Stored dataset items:
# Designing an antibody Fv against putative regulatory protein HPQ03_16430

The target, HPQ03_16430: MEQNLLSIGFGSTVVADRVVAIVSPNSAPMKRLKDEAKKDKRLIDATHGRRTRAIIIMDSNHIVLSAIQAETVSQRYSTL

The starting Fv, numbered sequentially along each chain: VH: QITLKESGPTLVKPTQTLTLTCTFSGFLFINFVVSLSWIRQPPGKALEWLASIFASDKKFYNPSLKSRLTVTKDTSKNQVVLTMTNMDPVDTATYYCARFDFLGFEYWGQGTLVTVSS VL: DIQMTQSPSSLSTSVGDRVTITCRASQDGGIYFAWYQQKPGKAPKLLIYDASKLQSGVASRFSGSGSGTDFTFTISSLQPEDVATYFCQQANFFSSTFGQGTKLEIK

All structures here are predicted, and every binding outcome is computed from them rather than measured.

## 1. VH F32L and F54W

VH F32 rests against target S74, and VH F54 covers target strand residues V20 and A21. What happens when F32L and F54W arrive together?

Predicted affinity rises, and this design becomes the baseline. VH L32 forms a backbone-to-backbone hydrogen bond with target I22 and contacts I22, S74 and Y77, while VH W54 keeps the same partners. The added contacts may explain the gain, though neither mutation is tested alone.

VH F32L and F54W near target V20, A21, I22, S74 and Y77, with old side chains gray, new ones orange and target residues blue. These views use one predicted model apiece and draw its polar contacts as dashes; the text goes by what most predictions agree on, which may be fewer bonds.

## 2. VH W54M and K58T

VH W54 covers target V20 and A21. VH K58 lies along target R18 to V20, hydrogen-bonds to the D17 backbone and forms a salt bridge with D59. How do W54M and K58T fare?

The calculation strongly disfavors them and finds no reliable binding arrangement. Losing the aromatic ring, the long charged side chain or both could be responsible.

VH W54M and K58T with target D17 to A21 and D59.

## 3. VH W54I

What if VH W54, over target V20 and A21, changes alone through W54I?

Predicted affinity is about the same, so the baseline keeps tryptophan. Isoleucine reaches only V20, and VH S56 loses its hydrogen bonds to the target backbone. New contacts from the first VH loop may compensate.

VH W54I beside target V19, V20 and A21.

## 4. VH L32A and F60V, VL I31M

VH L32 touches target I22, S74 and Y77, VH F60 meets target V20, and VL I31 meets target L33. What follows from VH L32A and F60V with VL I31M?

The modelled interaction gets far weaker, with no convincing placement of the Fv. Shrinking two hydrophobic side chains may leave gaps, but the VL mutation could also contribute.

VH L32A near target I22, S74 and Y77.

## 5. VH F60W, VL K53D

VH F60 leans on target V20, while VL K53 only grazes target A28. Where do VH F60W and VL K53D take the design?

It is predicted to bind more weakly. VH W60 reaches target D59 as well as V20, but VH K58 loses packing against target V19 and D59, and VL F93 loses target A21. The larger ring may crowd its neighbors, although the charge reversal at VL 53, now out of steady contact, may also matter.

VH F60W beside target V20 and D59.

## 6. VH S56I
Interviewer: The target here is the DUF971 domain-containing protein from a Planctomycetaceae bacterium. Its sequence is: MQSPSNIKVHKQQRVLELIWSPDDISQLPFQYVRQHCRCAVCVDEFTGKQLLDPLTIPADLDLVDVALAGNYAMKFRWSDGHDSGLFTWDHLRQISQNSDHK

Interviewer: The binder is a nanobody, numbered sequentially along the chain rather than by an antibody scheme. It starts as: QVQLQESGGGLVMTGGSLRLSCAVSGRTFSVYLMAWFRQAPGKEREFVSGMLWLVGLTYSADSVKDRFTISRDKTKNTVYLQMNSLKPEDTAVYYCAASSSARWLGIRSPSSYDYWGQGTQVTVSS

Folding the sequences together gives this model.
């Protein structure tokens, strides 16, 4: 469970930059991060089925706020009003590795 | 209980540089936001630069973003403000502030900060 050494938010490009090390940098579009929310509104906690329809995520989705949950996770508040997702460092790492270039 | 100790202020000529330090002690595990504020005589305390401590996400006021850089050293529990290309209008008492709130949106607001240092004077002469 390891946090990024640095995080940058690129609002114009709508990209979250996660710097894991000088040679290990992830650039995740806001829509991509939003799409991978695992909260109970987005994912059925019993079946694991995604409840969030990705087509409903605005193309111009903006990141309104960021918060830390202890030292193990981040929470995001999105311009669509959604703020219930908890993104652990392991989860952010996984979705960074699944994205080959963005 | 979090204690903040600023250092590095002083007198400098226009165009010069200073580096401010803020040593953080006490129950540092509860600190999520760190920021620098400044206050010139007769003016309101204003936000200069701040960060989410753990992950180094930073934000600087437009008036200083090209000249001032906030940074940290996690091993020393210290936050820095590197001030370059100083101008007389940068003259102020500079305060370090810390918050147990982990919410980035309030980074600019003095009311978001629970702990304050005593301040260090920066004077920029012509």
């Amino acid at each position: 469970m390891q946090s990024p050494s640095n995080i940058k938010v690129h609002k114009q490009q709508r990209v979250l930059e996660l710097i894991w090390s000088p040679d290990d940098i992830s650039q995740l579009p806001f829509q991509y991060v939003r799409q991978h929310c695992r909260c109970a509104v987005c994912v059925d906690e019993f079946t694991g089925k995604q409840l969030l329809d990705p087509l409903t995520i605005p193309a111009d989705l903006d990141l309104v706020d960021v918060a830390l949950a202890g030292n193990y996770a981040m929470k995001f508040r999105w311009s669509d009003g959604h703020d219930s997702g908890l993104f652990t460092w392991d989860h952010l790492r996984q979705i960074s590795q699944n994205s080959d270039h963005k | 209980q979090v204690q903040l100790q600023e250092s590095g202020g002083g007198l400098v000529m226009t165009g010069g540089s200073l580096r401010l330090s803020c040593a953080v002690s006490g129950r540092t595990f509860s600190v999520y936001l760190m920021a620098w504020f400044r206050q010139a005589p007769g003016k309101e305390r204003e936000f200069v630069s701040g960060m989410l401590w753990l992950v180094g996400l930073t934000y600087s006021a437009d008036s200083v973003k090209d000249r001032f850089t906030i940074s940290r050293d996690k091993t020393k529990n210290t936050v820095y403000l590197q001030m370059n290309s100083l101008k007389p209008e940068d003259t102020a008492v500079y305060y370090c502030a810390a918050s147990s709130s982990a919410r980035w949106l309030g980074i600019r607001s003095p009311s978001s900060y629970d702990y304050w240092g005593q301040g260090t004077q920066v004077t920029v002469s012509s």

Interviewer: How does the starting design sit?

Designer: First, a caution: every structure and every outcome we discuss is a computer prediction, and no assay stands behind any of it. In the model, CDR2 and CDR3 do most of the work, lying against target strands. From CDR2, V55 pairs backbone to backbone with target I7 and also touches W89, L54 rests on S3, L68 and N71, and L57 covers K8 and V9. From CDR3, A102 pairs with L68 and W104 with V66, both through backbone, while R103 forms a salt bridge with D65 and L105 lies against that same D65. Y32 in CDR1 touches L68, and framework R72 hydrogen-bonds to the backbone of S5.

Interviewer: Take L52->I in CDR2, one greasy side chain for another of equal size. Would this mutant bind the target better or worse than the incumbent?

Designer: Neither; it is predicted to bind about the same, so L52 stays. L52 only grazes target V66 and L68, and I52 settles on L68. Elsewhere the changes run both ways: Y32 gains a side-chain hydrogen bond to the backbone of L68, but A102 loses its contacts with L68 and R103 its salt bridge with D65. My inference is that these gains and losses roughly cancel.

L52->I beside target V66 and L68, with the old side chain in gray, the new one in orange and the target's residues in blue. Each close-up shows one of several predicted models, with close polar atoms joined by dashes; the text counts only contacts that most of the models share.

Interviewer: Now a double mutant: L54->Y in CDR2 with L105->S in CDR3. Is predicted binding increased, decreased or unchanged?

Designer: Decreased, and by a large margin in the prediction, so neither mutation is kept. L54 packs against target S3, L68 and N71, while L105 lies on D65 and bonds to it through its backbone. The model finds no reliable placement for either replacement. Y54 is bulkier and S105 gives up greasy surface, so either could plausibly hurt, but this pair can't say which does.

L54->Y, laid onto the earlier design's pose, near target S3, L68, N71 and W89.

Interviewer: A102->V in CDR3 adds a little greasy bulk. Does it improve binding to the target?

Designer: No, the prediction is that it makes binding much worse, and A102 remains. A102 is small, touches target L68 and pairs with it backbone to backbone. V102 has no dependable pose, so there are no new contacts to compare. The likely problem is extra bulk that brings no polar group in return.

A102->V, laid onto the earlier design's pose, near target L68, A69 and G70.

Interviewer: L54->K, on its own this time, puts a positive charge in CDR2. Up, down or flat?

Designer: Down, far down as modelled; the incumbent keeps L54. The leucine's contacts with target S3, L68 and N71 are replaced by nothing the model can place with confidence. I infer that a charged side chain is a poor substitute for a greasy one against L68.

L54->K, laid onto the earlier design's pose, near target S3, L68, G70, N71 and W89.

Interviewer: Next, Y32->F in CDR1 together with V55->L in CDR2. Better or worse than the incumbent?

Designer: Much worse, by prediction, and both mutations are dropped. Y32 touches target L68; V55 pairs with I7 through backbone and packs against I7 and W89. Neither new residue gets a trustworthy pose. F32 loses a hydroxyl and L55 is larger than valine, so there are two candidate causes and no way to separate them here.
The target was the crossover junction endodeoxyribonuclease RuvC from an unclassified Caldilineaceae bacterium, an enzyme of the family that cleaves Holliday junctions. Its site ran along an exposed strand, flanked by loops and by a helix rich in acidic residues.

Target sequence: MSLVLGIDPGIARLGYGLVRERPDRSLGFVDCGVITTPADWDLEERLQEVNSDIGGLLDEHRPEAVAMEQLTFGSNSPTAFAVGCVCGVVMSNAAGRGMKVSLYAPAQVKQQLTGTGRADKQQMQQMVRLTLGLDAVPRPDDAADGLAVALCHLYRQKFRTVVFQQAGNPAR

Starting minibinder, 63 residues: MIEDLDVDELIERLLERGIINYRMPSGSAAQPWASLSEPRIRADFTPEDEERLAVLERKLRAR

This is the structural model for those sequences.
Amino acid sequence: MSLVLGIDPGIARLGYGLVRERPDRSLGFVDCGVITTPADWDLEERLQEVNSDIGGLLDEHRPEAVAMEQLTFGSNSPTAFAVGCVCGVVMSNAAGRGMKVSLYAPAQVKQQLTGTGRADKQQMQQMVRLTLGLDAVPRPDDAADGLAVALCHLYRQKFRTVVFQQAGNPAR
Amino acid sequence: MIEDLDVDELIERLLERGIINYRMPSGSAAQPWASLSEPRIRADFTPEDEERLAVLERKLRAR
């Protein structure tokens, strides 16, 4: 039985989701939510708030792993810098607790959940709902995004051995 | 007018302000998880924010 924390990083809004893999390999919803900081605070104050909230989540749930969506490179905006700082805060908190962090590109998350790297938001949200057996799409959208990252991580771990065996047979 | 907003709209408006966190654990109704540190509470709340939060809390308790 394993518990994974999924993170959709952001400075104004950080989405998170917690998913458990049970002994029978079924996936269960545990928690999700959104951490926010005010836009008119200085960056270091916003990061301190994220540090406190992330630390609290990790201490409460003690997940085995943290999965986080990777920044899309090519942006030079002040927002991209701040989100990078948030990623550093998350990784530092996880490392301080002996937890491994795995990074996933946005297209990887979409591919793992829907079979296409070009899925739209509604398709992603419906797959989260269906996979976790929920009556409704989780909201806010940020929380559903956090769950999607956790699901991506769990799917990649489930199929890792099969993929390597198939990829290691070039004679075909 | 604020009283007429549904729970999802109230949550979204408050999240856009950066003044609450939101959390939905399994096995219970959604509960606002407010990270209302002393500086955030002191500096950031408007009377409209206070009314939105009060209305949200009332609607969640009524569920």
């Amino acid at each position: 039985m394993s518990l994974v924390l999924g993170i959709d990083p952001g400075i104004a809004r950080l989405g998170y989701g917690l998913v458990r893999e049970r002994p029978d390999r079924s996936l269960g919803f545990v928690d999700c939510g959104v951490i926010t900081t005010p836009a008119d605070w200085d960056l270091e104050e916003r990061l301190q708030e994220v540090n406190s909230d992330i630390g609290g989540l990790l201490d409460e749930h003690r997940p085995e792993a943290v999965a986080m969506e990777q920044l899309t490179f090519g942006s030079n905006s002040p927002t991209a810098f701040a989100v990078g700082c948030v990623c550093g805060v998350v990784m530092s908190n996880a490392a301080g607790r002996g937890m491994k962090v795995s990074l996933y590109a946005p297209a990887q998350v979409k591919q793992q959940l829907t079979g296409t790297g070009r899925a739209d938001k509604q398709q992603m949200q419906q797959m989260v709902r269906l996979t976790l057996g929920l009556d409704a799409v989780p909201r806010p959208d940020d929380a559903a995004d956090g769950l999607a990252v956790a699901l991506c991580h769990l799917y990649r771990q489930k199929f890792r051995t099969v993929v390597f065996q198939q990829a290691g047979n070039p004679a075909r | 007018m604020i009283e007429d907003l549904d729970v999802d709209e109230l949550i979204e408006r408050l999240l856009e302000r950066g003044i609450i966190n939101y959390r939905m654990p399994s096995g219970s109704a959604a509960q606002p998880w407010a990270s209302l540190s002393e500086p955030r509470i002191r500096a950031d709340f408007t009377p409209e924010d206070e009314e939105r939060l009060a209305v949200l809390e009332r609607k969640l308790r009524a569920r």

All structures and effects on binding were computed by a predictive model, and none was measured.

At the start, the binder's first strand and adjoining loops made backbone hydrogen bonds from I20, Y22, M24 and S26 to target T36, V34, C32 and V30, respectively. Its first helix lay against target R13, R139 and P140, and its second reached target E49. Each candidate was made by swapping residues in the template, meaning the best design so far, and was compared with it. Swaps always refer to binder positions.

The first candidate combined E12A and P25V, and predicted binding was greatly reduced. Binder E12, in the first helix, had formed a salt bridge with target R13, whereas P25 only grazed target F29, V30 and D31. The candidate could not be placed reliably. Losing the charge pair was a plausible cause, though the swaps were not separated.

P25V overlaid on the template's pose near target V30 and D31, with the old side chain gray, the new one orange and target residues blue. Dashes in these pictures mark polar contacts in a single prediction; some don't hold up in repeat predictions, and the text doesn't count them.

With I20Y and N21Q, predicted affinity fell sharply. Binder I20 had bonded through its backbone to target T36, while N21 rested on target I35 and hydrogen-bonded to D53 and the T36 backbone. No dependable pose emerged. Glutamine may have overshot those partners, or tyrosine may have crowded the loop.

Description of the task: Could you restate, word for word, the lines above from the one with "What if VH W54, over" to the one with "VH L32 touches", both included?

Written response:
What if VH W54, over target V20 and A21, changes alone through W54I?

Predicted affinity is about the same, so the baseline keeps tryptophan. Isoleucine reaches only V20, and VH S56 loses its hydrogen bonds to the target backbone. New contacts from the first VH loop may compensate.

VH W54I beside target V19, V20 and A21.

## 4. VH L32A and F60V, VL I31M

VH L32 touches target I22, S74 and Y77, VH F60 meets target V20, and VL I31 meets target L33. What follows from VH L32A and F60V with VL I31M?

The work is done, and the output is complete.